Rentang Waktu yang Mencurigakan
Salah satu poin krusial yang dibongkar adalah jeda waktu yang sangat lama antara pembelian barang hingga munculnya laporan hukum. Faizal menjelaskan bahwa barang tersebut dibeli pada Oktober 2023, namun baru dijadikan alat bukti untuk mempidanakan kliennya setahun kemudian, yakni pada Oktober 2024.
“Logikanya, barang yang sudah berpindah tangan selama setahun sudah bukan lagi tanggung jawab penjual pertama. Dalam kurun waktu sepanjang itu, apa pun bisa terjadi. Kandungannya bisa diubah, atau kemasannya bisa dimanipulasi,” tegas Faizal Hafied saat ditemui di sela-sela proses hukum di Pengadilan Negeri Tangerang, Kamis (25/6).
Barang Bukti Cacat Tanpa Tutup
Kejanggalan semakin meruncing ketika tim hukum menemukan fakta bahwa produk yang berasal dari akun ‘Rissels Shop’ tersebut diserahkan sebagai bukti dalam kondisi tanpa tutup. Terlebih lagi, tidak ada bukti video unboxing yang memadai untuk menjamin bahwa isi di dalam produk tersebut masih asli dan belum tercemar.
“Sangat tidak masuk akal jika seseorang dipersalahkan atas barang yang kondisi fisiknya saja sudah tidak utuh dan dibeli dari toko yang asing bagi manajemen Klinik Athena. Ini adalah upaya paksa untuk mengaitkan sesuatu yang bukan milik kami kepada klien kami,” tambah Faizal.
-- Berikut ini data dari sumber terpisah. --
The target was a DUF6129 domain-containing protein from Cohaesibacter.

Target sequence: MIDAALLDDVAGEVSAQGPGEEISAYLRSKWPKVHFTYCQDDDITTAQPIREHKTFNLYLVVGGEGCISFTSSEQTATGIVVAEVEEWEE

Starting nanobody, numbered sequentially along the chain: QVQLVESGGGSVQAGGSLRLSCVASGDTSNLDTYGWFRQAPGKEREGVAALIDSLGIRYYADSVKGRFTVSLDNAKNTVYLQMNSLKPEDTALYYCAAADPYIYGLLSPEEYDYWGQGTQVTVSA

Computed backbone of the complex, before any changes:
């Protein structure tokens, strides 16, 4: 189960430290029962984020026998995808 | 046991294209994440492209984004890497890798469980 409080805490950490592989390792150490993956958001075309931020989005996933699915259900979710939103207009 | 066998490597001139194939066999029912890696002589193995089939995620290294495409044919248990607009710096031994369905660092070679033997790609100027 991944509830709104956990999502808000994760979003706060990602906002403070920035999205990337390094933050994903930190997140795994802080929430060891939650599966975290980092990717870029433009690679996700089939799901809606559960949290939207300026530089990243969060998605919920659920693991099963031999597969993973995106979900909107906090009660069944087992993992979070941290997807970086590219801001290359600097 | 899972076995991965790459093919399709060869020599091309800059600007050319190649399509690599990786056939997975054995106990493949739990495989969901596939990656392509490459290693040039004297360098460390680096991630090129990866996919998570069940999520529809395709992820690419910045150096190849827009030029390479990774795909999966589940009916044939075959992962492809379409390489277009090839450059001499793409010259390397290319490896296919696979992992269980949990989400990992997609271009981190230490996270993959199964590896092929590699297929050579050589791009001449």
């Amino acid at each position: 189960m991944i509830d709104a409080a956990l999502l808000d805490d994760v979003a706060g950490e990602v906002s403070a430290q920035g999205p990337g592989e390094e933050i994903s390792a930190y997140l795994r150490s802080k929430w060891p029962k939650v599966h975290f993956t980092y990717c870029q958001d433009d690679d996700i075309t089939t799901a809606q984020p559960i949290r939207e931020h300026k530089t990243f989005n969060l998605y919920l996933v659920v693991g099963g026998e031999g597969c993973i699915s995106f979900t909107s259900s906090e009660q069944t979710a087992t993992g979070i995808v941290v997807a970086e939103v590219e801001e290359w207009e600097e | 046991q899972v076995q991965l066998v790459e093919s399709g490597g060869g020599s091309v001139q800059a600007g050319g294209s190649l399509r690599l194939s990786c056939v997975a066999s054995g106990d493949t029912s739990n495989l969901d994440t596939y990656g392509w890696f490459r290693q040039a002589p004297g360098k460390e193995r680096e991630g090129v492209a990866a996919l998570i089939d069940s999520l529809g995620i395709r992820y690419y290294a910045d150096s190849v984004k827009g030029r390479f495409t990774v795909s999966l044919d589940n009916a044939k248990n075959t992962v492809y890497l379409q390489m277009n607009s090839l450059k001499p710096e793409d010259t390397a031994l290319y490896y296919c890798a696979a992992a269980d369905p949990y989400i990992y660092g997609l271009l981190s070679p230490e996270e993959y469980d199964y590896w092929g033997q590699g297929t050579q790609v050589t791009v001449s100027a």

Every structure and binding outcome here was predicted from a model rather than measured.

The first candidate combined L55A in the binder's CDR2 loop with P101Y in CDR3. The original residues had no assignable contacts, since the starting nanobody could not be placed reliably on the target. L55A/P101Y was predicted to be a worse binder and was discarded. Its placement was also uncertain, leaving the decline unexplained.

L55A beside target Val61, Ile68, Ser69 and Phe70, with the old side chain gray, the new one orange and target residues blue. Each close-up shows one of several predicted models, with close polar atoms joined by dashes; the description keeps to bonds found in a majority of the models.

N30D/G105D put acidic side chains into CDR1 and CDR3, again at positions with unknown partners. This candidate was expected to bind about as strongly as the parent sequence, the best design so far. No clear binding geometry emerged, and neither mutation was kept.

Richard Lee: Ada Upaya Menghadang Perang Terhadap Merkuri
Richard Lee sendiri merasa ada motif tersembunyi di balik kasus ini. Ia menduga bahwa langkah hukum ini merupakan bentuk serangan balik dari pihak-pihak yang merasa terganggu dengan konsistensinya dalam mengedukasi masyarakat mengenai bahaya skincare merkuri.
“Klinik saya buka setiap hari, toko resmi kami juga tersedia 24 jam. Kenapa pelapor justru sengaja mencari barang di toko lain yang tidak resmi? Kenapa harus dari sana?” cetus Richard dengan nada kecewa. Ia menegaskan bahwa seluruh produk yang dikeluarkan oleh kliniknya telah memiliki izin resmi dari BPOM dan memiliki standar keamanan yang ketat.
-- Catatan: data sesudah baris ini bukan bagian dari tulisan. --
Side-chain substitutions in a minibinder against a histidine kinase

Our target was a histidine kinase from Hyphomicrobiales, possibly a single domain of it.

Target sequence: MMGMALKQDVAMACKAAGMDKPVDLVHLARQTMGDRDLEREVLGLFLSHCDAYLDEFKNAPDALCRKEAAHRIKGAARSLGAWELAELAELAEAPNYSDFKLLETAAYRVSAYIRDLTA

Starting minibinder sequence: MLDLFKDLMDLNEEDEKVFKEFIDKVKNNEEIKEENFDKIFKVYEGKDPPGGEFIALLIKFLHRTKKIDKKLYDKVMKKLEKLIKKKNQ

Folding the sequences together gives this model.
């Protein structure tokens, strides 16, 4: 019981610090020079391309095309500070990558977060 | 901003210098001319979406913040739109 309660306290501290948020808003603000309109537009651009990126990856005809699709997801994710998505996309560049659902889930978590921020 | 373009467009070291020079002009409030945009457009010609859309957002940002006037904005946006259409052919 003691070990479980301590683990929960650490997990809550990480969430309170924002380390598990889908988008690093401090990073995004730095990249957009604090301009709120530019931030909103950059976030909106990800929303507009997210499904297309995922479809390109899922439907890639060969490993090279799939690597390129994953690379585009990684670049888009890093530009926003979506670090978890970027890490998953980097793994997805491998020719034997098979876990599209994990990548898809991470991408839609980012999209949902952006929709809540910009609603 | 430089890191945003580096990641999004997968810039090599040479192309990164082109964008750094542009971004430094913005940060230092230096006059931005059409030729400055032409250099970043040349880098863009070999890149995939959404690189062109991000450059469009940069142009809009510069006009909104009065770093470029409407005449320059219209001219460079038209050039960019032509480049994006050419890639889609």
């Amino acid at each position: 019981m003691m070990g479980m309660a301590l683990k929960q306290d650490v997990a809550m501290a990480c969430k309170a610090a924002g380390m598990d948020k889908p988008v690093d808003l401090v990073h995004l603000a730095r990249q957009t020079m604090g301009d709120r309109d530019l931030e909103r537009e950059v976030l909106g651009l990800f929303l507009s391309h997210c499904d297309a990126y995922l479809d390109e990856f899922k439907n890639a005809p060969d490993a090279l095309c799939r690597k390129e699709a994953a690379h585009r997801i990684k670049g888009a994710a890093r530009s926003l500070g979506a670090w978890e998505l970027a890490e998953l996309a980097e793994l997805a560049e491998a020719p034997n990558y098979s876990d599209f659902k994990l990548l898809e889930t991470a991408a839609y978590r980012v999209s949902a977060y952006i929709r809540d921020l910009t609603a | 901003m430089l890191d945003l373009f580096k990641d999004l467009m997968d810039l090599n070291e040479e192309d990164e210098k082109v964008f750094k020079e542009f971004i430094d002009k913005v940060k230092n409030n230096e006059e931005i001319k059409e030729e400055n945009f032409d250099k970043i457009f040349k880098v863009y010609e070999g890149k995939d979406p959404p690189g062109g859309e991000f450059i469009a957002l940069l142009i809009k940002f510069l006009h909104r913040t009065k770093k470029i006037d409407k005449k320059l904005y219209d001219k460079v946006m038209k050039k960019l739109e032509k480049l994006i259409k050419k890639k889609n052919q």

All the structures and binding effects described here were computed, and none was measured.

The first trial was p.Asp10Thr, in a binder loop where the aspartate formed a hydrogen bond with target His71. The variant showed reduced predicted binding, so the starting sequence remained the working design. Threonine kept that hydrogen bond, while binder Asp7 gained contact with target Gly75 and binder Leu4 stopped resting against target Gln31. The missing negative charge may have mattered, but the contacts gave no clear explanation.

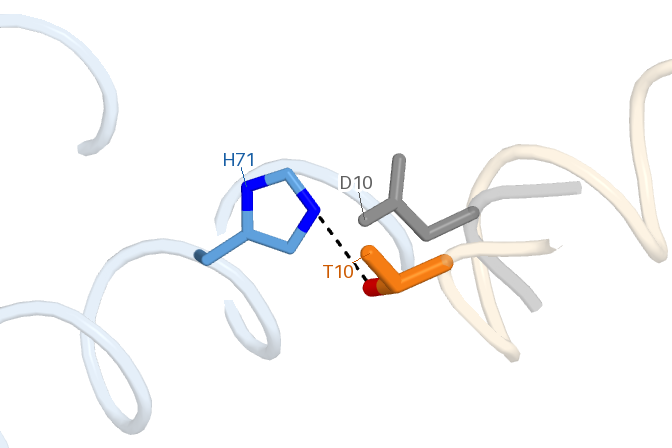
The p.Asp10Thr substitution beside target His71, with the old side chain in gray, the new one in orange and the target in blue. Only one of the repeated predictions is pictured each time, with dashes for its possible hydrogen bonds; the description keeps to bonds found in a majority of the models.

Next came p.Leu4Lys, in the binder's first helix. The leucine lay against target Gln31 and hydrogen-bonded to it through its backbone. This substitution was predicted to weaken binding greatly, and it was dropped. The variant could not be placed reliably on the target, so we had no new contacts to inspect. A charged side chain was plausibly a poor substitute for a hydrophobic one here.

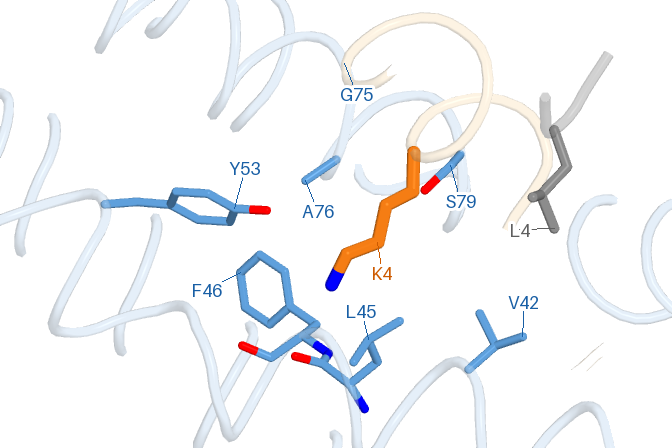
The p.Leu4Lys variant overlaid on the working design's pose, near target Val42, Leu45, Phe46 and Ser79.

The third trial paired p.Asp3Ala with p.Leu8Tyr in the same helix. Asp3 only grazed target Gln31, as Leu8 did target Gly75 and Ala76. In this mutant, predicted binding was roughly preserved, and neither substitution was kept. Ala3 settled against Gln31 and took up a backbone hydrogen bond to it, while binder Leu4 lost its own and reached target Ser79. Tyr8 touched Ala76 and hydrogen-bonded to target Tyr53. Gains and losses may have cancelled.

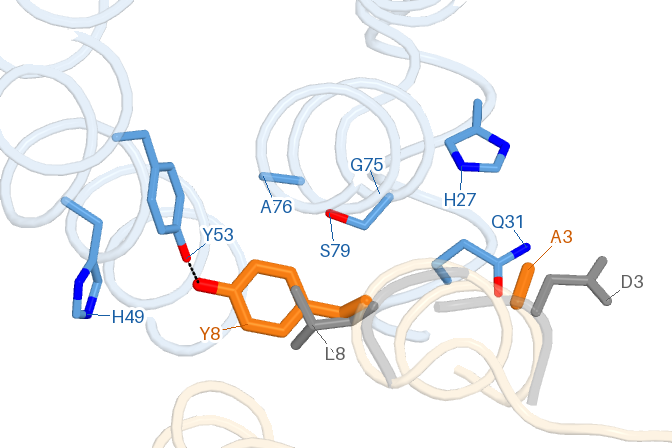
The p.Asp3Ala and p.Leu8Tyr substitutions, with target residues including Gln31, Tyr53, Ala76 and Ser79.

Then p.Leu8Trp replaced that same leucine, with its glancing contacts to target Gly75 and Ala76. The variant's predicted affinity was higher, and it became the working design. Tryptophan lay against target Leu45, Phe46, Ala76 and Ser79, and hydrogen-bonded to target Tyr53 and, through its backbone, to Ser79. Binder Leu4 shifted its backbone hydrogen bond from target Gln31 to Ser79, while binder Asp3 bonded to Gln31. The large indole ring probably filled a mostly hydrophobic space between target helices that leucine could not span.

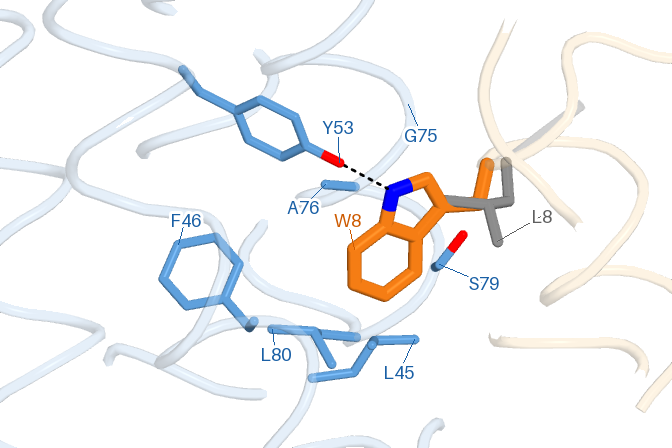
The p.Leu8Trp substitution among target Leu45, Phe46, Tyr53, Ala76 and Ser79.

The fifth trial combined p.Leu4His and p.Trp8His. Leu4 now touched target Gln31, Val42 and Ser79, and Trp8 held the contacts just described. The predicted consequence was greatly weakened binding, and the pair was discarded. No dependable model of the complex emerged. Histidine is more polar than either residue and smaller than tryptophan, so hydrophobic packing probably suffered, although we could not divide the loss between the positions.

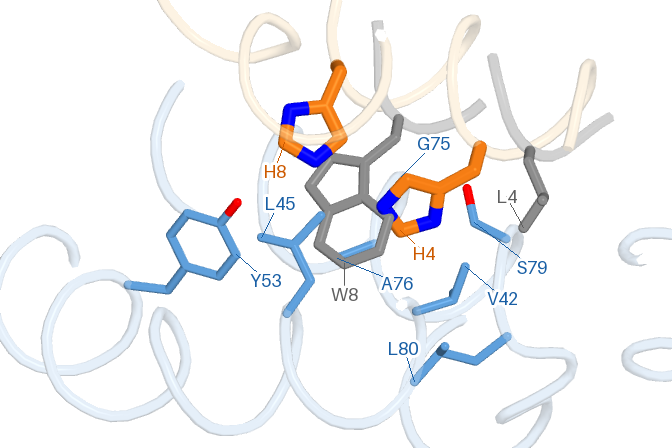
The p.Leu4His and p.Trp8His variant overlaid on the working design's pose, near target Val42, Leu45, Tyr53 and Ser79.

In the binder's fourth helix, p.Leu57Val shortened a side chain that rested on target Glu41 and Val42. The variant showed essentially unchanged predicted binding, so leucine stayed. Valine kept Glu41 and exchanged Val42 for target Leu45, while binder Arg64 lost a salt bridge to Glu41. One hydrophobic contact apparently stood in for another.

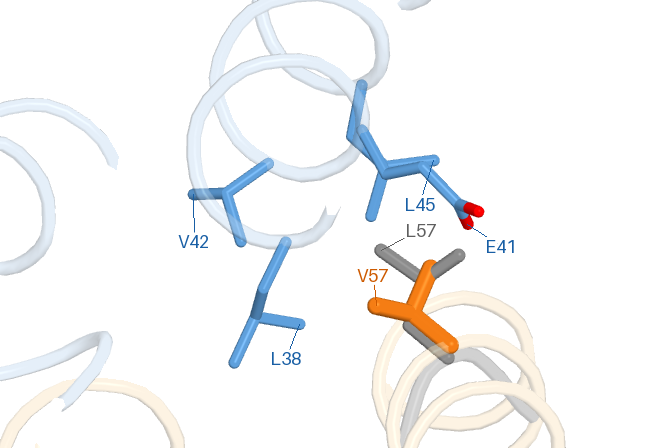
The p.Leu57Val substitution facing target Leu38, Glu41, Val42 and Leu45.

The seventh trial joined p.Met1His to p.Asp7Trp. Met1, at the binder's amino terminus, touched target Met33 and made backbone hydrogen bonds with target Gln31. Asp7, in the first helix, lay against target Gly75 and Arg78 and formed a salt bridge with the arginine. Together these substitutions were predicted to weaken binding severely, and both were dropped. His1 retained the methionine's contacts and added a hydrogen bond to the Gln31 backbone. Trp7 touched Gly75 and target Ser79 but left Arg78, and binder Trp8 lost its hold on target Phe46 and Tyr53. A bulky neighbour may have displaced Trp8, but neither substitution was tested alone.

Hingga saat ini, Richard Lee masih harus menjalani masa penahanan sembari menanti kepastian hukum. Majelis Hakim telah menjadwalkan sidang lanjutan pada Kamis, 2 Juli 2026, untuk mendengarkan tanggapan JPU atas eksepsi yang telah diajukan. Publik kini menanti, apakah keadilan akan berpihak pada fakta-fakta yang diungkap di persidangan ini atau justru sebaliknya.